SECURITIES AND EXCHANGE COMMISSION

Washington, DC 20549

 


 

FORM 8–K

 


 

CURRENT REPORT

 

PURSUANT TO SECTION 13 OR 15 (d) OF THE

SECURITIES EXCHANGE ACT OF 1934

 

Date of Report (Date of Earliest Event Reported): May 26, 2005

 


 

THE WET SEAL, INC.

(Exact Name of Registrant as Specified in Charter)

 


 

Delaware   0-18632   33-0415940

(State or Other Jurisdiction

of Incorporation)

  (Commission File Number)  

(IRS Employer

Identification No.)

 

26972 Burbank

Foothill Ranch, California

  92610
(Address of Principal Executive Offices)   (Zip Code)

 

Registrant’s telephone number, including area code: (949) 583-9029

 

N/A

(Former Name or Former Address, if Changed Since Last Report)

 


 

Check the appropriate box below if the Form 8-K filing is intended to simultaneously satisfy the filing obligation of the registrant under any of the following provisions:

 

¨ Written communications pursuant to Rule 425 under the Securities Act (17 CFR 230.425)

 

¨ Soliciting material pursuant to Rule 14a-12 under the Exchange Act (17 CFR 240.14a-12)

 

¨ Pre-commencement communications pursuant to Rule 14d-2(b) under the Exchange Act (17 CFR 240.14d-2(b))

 

¨ Pre-commencement communications pursuant to Rule 13e-4(c) under the Exchange Act (17 CFR 240.13e-4(c))

 



Item 2.02 Disclosure of Results of Operations and Financial Condition

 

On May 26, 2005, The Wet Seal, Inc. (the “Company”) issued a press release to announce financial results for the 13-week period ended April 30, 2005. The results include a charge associated with its previously announced 150 store closures.

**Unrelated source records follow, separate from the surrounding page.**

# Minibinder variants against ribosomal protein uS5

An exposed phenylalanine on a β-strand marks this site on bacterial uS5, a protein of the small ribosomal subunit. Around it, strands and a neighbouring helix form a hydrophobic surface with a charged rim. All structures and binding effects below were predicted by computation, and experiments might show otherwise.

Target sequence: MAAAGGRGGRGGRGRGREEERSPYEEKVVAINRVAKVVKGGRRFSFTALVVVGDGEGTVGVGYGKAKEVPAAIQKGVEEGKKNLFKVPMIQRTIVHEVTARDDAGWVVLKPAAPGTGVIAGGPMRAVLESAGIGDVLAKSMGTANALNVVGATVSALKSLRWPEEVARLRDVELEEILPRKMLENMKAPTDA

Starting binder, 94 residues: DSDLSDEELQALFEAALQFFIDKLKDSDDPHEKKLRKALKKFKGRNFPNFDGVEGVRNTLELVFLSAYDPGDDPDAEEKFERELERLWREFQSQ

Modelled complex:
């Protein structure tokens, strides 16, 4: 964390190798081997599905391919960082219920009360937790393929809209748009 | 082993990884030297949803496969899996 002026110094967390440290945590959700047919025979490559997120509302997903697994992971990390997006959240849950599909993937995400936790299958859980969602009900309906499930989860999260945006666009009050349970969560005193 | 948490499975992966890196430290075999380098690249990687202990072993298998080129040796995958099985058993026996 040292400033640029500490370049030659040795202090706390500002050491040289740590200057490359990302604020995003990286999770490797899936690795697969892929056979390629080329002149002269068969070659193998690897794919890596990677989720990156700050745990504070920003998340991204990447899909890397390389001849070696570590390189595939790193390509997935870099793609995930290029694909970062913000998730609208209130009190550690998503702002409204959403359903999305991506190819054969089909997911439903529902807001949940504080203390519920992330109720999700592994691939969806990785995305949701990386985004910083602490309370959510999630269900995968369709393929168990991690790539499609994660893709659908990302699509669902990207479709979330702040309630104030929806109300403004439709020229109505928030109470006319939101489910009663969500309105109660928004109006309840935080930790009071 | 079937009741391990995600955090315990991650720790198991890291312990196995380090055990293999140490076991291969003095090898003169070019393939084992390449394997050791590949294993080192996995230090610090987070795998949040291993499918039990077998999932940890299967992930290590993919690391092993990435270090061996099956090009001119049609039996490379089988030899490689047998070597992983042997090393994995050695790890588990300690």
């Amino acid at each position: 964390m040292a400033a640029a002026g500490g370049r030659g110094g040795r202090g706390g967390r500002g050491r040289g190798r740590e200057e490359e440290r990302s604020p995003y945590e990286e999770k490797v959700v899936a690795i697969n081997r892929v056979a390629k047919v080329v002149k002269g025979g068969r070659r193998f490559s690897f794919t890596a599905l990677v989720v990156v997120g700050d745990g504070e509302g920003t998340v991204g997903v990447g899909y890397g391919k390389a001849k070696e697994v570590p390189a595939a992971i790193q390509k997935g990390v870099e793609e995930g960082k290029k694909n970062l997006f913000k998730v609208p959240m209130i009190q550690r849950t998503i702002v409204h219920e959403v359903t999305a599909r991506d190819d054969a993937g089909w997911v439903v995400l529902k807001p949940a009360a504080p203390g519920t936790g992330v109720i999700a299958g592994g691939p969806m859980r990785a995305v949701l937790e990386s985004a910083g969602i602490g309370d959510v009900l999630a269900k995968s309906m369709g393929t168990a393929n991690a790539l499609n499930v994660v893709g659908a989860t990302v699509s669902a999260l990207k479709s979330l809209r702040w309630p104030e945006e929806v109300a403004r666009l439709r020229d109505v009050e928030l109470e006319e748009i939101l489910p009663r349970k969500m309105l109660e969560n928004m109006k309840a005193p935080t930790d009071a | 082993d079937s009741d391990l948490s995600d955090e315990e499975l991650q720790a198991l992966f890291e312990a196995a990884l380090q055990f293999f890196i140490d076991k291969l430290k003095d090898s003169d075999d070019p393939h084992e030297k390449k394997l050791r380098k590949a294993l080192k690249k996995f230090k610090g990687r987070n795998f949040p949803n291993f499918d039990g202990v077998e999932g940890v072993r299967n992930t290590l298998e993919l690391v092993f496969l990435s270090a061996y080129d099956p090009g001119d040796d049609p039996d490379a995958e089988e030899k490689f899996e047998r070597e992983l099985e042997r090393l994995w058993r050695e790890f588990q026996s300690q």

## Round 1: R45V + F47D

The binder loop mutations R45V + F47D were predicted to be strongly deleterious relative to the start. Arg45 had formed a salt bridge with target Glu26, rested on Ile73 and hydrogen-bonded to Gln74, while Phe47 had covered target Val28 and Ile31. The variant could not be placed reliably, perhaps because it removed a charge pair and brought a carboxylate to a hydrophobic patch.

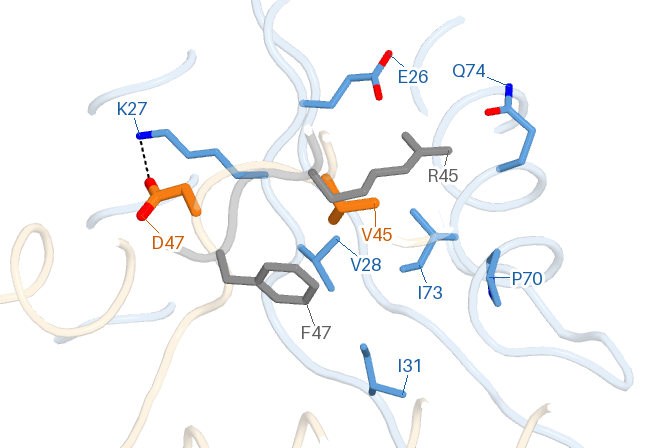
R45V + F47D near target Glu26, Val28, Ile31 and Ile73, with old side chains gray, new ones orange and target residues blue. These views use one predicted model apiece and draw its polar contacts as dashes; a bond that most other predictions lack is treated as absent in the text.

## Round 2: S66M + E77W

Additionally, the Company announced it is currently not providing any go forward estimates for operating results for fiscal 2005. However, the Company did note selected items expected to occur in fiscal 2005. The items included an increase in cash position due to the closing of a previously announced equity financing transaction, increase in non-cash stock compensation charges associated with stock grants and a decrease in interest expense as a result of the retirement of the bridge loan facility. A copy of the Company’s press release appears as Exhibit 99.1 to this Current Report and is incorporated herein by reference.

 

Item 9.01 Financial Statements and Exhibits

 

(a) Financial Statements of Business Acquired.

 

Not Applicable.

 

(b) Pro Forma Financial Information.

 

Not Applicable.

 

(c) Exhibits.

 

99.1    Copy of press release, dated May 26, 2005, issued by the Company.

 

 


SIGNATURES

 

Pursuant to the requirements of the Securities Exchange Act of 1934, the Registrant has duly caused this Report to be signed on its behalf by the undersigned hereunto duly authorized.

 

   

THE WET SEAL, INC.

(Registrant)

Date: May 31, 2005   By:  

/s/ Douglas C. Felderman


    Name:   Douglas C. Felderman
    Title:   Executive Vice President and Chief Financial Officer


EXHIBIT INDEX

 

EXHIBIT

NUMBER


  

DESCRIPTION


99.1    Copy of press release, dated May 26, 2005, issued by the Company.